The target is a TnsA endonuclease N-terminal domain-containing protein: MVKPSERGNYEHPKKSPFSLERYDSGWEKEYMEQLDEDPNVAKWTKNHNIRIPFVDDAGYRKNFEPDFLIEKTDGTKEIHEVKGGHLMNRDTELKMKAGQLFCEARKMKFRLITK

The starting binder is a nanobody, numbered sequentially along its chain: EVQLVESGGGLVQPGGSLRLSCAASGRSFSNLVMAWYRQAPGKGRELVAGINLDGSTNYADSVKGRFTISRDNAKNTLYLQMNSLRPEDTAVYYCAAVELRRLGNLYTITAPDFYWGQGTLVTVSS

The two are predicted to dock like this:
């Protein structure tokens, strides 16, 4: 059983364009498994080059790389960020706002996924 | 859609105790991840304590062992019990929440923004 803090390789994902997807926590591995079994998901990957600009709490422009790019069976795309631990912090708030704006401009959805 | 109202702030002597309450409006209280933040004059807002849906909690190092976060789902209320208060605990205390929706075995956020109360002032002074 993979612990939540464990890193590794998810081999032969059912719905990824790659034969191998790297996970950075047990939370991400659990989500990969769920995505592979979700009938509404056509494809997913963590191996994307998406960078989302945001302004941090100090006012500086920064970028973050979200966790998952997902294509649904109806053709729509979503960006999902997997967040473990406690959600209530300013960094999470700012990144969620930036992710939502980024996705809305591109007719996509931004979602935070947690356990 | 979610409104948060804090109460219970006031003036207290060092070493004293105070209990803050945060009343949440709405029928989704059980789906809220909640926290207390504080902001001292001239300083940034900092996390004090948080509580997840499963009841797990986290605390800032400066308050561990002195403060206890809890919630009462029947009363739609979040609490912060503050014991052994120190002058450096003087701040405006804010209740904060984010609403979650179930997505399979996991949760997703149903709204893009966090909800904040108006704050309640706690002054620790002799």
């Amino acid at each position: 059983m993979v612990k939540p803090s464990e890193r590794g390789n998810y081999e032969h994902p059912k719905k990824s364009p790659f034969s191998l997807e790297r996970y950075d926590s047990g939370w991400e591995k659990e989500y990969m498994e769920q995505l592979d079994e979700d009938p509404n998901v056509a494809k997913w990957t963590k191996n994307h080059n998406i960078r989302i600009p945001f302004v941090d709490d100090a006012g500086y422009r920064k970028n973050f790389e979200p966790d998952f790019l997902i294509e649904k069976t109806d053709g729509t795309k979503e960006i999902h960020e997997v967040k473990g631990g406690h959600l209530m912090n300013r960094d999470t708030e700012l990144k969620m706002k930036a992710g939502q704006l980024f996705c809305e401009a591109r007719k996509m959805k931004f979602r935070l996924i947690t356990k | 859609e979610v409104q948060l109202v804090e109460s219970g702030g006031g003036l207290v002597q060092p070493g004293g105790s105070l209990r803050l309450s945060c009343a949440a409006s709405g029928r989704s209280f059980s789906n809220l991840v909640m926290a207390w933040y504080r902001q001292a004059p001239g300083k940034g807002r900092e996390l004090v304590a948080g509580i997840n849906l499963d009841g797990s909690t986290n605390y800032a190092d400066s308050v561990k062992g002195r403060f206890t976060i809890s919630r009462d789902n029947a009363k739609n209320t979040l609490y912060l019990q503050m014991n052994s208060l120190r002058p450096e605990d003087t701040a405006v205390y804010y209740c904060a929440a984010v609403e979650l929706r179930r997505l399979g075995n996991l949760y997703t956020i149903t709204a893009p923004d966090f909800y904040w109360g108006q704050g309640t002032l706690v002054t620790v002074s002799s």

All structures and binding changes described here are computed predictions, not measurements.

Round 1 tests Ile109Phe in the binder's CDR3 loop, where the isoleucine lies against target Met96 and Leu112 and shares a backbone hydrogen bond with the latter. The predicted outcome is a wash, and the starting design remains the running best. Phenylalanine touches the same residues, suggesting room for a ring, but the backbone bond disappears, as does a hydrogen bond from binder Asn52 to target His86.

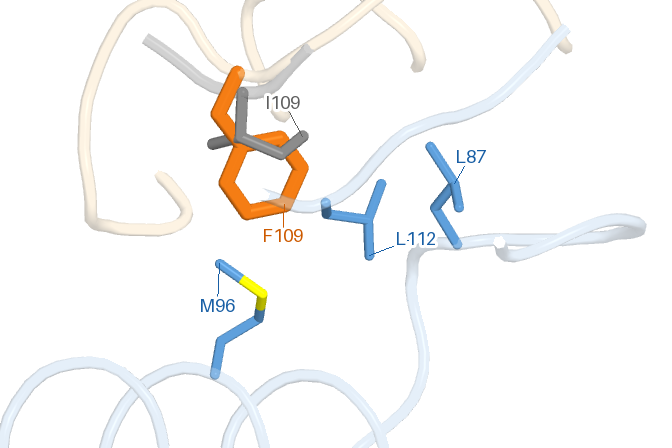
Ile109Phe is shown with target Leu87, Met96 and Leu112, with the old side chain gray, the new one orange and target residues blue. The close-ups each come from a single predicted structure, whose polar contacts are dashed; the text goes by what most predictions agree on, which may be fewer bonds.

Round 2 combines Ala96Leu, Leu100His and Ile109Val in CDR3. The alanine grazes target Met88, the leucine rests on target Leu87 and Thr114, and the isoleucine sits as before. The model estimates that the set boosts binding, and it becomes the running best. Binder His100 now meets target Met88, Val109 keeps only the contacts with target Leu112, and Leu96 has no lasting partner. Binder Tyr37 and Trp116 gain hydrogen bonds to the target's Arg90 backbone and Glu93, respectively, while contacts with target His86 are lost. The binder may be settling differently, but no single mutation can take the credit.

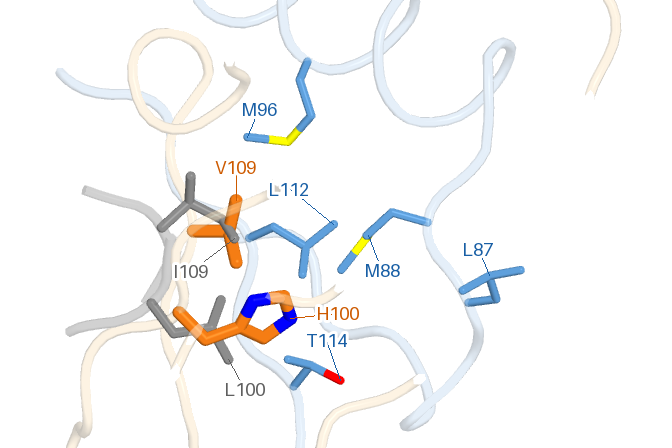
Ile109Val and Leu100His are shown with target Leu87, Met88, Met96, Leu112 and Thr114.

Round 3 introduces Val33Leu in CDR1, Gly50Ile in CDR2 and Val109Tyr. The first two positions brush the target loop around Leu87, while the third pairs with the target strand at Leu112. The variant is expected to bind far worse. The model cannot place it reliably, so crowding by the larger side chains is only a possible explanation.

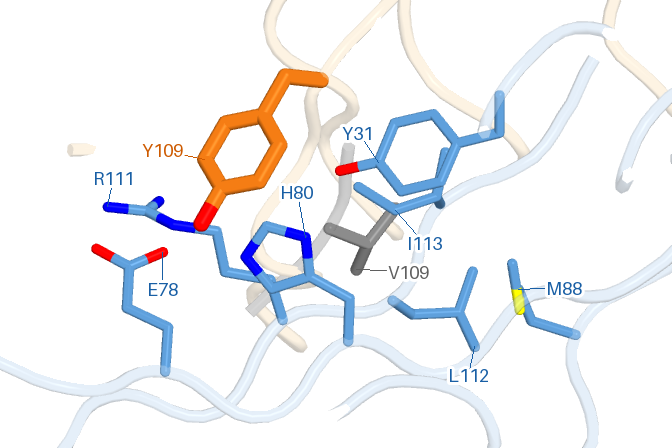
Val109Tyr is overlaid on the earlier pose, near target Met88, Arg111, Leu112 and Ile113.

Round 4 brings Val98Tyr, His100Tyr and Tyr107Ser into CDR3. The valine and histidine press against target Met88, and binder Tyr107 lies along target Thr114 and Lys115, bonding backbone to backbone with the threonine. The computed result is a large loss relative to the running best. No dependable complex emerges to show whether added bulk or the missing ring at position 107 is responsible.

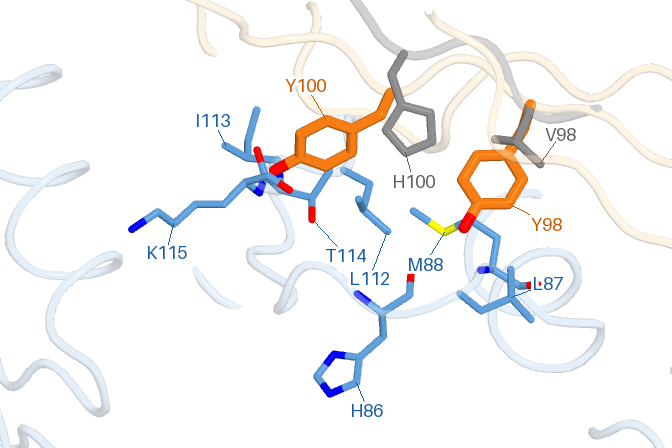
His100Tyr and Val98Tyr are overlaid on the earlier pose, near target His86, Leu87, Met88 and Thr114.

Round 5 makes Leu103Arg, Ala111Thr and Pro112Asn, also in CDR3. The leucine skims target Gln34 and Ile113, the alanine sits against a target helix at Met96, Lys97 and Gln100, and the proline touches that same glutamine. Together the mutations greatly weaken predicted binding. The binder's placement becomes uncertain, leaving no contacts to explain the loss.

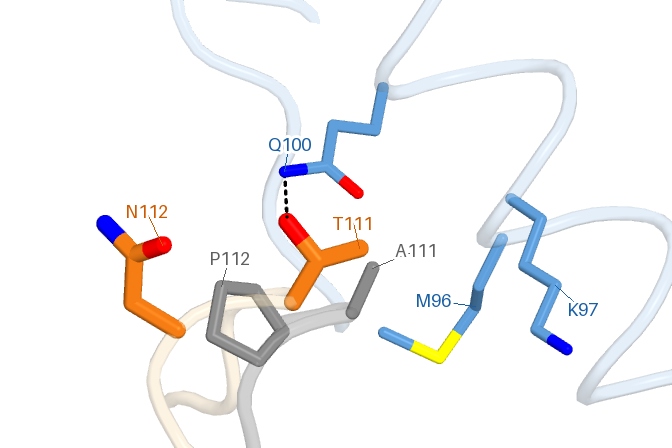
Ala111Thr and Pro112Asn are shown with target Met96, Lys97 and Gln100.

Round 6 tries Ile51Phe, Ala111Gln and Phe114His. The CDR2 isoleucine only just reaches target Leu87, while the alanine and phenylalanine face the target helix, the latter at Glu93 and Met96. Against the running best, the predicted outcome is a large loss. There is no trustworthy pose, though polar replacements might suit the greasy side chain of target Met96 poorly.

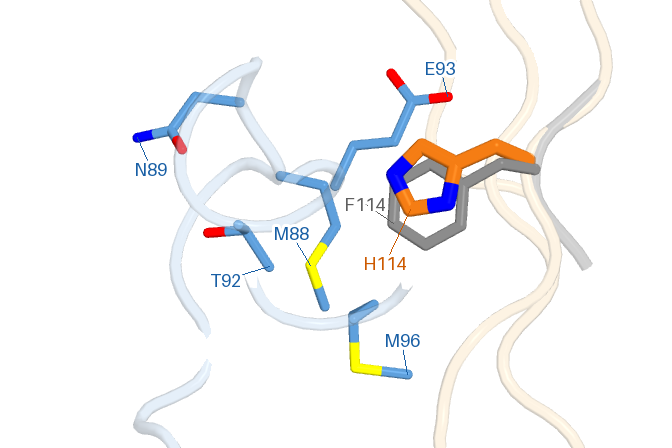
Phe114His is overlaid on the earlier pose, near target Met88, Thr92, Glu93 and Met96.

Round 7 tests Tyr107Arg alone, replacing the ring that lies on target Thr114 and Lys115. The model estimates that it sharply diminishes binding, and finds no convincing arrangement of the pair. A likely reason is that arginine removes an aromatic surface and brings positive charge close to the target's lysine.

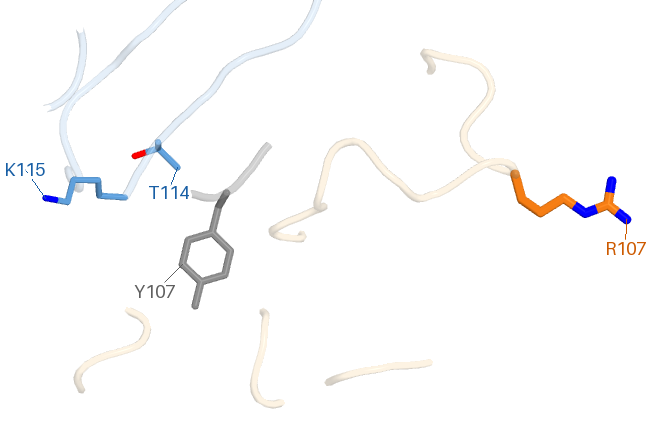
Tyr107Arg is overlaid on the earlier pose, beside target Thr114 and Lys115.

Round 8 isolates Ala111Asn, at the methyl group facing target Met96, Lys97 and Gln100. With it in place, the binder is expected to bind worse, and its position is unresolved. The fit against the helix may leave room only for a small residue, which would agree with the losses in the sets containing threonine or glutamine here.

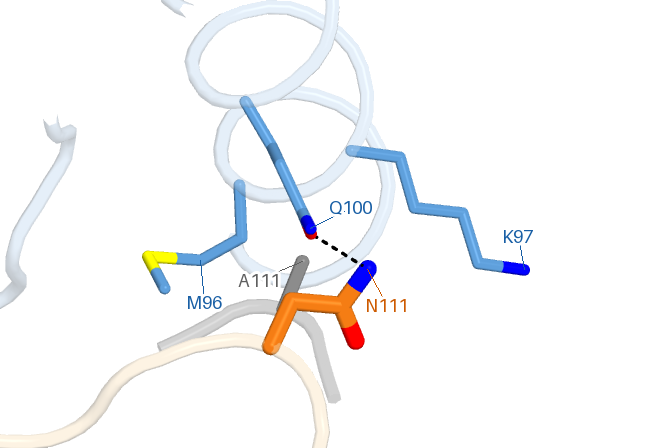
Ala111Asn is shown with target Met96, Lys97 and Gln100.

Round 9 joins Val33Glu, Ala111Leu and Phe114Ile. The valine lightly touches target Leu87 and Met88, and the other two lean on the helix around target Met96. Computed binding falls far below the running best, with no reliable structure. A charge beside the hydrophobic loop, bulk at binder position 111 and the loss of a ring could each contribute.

◇ ◇ ◇

From the records above, copy every line that holds the word "best".

[EXPECTED ANSWER]
Round 1 tests Ile109Phe in the binder's CDR3 loop, where the isoleucine lies against target Met96 and Leu112 and shares a backbone hydrogen bond with the latter. The predicted outcome is a wash, and the starting design remains the running best. Phenylalanine touches the same residues, suggesting room for a ring, but the backbone bond disappears, as does a hydrogen bond from binder Asn52 to target His86.
Round 2 combines Ala96Leu, Leu100His and Ile109Val in CDR3. The alanine grazes target Met88, the leucine rests on target Leu87 and Thr114, and the isoleucine sits as before. The model estimates that the set boosts binding, and it becomes the running best. Binder His100 now meets target Met88, Val109 keeps only the contacts with target Leu112, and Leu96 has no lasting partner. Binder Tyr37 and Trp116 gain hydrogen bonds to the target's Arg90 backbone and Glu93, respectively, while contacts with target His86 are lost. The binder may be settling differently, but no single mutation can take the credit.
Round 4 brings Val98Tyr, His100Tyr and Tyr107Ser into CDR3. The valine and histidine press against target Met88, and binder Tyr107 lies along target Thr114 and Lys115, bonding backbone to backbone with the threonine. The computed result is a large loss relative to the running best. No dependable complex emerges to show whether added bulk or the missing ring at position 107 is responsible.
Round 6 tries Ile51Phe, Ala111Gln and Phe114His. The CDR2 isoleucine only just reaches target Leu87, while the alanine and phenylalanine face the target helix, the latter at Glu93 and Met96. Against the running best, the predicted outcome is a large loss. There is no trustworthy pose, though polar replacements might suit the greasy side chain of target Met96 poorly.
Round 9 joins Val33Glu, Ala111Leu and Phe114Ile. The valine lightly touches target Leu87 and Met88, and the other two lean on the helix around target Met96. Computed binding falls far below the running best, with no reliable structure. A charge beside the hydrophobic loop, bulk at binder position 111 and the loss of a ring could each contribute.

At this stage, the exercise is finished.